Companies that profit from misclassification argue that gig workers just love their flexibility—setting their own hours, working from home, freelancing for other employers—without noting that there’s no reason why a full-time or part-time W-2 job can’t also be just as flexible. The droves of people who can work from home and are now doing so are illustrating just that. The cracks in this facade are breaking down day by day.
A month ago, if I got sick, I would simply not work and not get paid. Or I would work while sick and try to get my assignments done anyway so I wouldn’t miss a deadline. If I took a vacation, I didn’t get paid. I was paying $191 per month for barebones health coverage on the state’s exchange, which was the only plan I could afford—the next one up was more than $350 per month. Because I was under 30 years old, I qualified for Oscar’s “catastrophic” plan, so my monthly $191 got me a $8,150 deductible and a whopping three primary care visits per year.
Now, I have five days of paid sick leave and three weeks of paid time off. Under my employer-sponsored plan, I pay $40 per month with a $1,250 deductible. Before if I had felt sick, I would have hesitated for a long time before seeing a doctor. And with my enormous deductible, I avoided emergency rooms and ambulances at all costs.
At the beginning of this year, I hit a low financial point in my work—most of the money I made was from more regular contracts and bigger projects that had already ended. Today, I have steady income that will allow me to weather this epidemic for now, without worrying where my next assignment is coming from. While I was lucky enough to have money saved up from previous jobs, the slowdown in work under coronavirus could have been disastrous if I were living paycheck-to-paycheck as many freelancers do.

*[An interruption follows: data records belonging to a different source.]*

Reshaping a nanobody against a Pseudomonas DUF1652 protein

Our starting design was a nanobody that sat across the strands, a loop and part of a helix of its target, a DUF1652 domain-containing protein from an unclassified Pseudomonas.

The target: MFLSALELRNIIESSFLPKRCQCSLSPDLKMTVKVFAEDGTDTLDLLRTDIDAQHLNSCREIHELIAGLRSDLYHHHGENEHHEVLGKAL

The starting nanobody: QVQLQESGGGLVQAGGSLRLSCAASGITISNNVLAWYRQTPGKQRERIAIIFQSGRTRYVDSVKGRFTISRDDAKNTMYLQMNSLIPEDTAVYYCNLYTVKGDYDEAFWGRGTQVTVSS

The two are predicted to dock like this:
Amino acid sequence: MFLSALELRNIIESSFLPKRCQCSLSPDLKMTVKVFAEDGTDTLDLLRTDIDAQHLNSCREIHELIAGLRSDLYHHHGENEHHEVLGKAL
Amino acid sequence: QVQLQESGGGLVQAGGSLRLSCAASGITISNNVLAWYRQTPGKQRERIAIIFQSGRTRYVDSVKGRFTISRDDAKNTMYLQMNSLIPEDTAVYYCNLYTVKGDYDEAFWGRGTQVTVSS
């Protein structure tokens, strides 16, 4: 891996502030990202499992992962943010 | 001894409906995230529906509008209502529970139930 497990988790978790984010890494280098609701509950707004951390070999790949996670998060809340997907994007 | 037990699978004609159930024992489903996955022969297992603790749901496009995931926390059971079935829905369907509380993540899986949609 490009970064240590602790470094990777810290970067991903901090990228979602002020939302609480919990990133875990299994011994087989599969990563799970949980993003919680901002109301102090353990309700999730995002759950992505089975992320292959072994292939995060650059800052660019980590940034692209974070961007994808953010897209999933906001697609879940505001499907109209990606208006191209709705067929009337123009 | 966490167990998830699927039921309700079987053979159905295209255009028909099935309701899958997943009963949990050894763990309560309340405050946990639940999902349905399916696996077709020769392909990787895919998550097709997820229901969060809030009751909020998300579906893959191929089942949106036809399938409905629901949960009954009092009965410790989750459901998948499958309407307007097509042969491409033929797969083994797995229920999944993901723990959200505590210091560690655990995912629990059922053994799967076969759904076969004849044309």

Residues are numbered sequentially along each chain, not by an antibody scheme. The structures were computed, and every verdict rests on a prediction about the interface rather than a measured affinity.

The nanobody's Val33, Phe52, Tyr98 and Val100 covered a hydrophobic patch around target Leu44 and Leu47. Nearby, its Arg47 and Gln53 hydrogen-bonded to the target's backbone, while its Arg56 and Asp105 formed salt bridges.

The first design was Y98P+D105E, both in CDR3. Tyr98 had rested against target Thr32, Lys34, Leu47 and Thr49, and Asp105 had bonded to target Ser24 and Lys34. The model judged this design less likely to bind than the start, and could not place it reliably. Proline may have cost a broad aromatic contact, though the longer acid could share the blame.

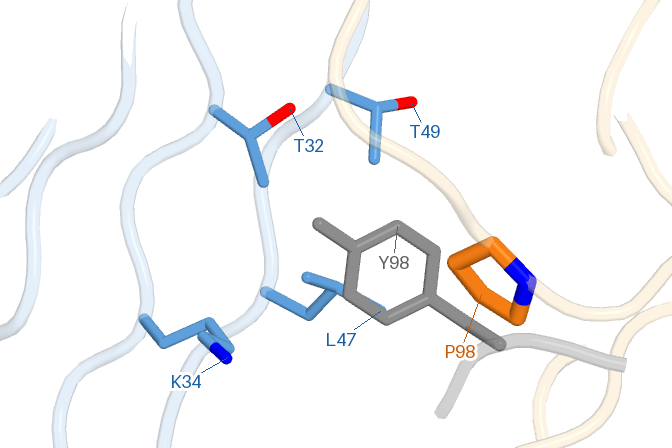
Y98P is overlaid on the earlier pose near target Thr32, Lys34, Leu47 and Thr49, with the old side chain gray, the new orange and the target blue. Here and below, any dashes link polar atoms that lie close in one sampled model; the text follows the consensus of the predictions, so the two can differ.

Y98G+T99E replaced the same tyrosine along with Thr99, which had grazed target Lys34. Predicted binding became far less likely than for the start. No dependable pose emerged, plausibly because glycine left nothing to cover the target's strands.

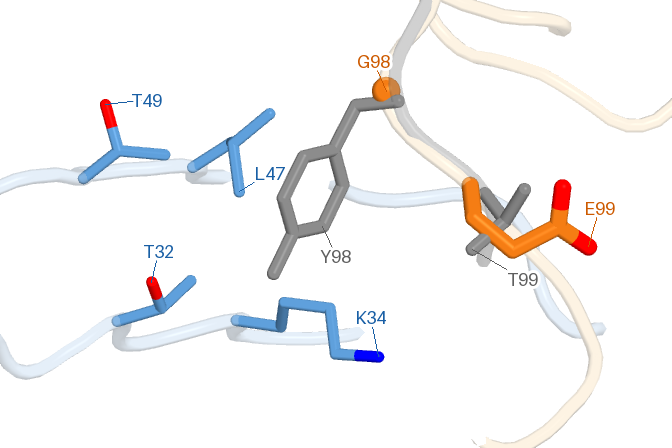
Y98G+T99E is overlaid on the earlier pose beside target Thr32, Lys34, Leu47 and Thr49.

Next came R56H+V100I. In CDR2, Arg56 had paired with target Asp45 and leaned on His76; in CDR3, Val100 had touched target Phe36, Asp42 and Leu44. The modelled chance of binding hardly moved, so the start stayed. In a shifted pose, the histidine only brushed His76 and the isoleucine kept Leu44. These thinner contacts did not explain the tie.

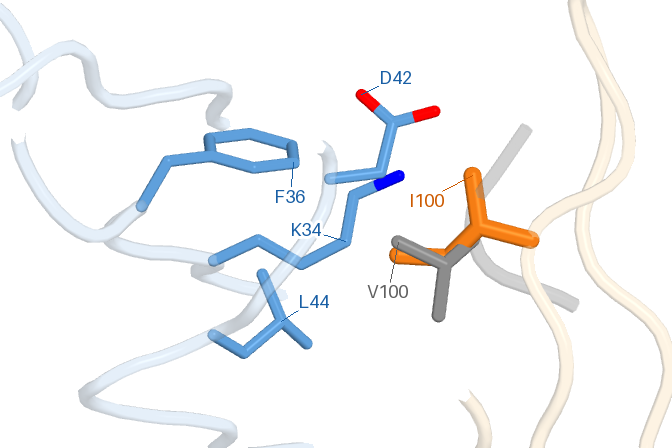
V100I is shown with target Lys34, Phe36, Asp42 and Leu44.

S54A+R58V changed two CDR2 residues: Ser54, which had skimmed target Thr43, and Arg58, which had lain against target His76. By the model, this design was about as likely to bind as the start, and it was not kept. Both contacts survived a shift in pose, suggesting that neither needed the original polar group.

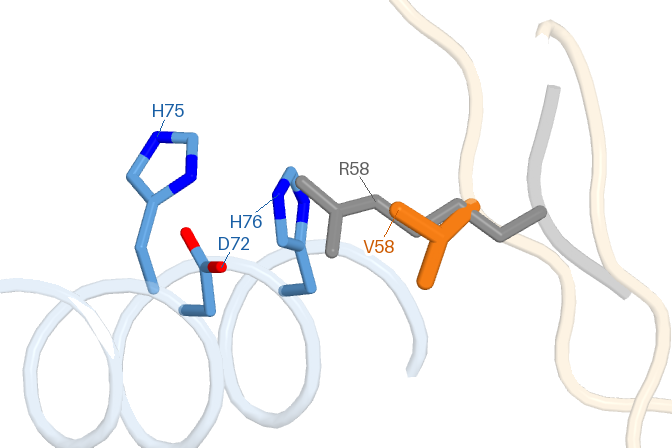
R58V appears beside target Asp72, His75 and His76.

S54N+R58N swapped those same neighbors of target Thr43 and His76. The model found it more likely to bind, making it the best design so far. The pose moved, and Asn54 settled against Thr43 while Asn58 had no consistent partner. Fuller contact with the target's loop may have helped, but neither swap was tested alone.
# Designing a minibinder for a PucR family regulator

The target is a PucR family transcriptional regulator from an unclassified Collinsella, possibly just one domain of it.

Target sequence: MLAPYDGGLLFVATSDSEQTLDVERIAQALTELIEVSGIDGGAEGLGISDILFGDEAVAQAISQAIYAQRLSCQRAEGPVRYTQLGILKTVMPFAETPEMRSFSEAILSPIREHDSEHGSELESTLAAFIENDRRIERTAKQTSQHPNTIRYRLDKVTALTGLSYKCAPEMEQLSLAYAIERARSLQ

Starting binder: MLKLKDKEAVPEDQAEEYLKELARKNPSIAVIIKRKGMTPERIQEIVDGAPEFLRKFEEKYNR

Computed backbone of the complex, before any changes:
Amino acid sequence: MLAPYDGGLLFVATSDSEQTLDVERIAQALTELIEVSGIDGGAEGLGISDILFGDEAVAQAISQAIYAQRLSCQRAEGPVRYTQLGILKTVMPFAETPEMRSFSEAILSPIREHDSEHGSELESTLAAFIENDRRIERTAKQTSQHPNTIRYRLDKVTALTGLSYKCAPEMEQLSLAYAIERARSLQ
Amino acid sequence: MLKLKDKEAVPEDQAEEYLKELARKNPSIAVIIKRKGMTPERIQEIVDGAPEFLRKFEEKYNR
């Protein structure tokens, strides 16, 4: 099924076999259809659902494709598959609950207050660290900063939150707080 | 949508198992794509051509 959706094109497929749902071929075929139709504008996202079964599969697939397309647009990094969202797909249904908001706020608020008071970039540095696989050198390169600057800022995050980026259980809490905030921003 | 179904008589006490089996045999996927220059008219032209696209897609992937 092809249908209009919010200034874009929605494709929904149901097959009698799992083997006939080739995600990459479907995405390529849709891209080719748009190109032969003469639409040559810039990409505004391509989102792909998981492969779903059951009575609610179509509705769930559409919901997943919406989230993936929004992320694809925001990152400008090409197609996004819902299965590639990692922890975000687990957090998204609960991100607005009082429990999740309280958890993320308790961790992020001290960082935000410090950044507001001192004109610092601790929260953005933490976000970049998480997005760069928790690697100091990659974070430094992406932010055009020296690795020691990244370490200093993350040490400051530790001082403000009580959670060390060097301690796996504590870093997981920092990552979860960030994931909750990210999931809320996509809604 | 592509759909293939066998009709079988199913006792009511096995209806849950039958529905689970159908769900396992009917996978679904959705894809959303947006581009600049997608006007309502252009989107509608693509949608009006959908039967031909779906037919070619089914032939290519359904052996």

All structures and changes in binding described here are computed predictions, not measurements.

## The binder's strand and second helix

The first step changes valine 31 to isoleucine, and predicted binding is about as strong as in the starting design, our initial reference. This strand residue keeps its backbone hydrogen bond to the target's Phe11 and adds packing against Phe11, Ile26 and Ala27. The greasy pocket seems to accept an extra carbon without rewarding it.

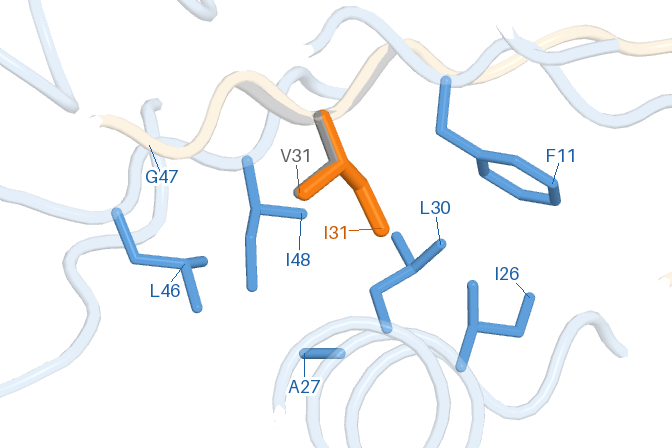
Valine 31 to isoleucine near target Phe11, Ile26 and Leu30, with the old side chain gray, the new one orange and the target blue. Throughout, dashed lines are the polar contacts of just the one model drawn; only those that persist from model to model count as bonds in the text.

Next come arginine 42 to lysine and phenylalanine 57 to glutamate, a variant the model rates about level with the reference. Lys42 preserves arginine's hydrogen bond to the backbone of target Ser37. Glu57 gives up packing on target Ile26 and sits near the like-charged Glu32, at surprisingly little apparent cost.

None of this is new. It’s part of what has driven me and many others in our industry to organize on the behalf of freelancers. But the distinctions that are already brutal during normal times are only more barbaric in a crisis. The question—why should I, the same person doing the same type of work, be totally fucked if the virus had struck 37 days ago and (more or less) secure today—is ridiculous on its face. America has an almost pathological attachment to making benefits conditional on formal, full-time employment. But why should anyone in the richest country in the world not have health care, sick leave, family leave, retirement benefits, or a steady income just because of their employment classification?
Under pandemic, the thin lines that separate us have blurred even as we isolate. A virus knows no national boundaries. It doesn’t differentiate between presidents and everyday people. On a local level, as people begin organizing to take care of each other in their neighborhoods, the walls between our apartments, lives, fears, and hopes are dissolving. But at the same time, those lines are becoming thicker than ever. It’s important to remember that while these designations are arbitrary and should be overturned, they still exist in the most painful ways.
As I worked from home this week, I put a note in the lobby to start a phone-tree for our building, the idea being to share resources and offer support among neighbors. “We’re all in this together,” I wrote on the note. It felt true, but it also feels like far from enough.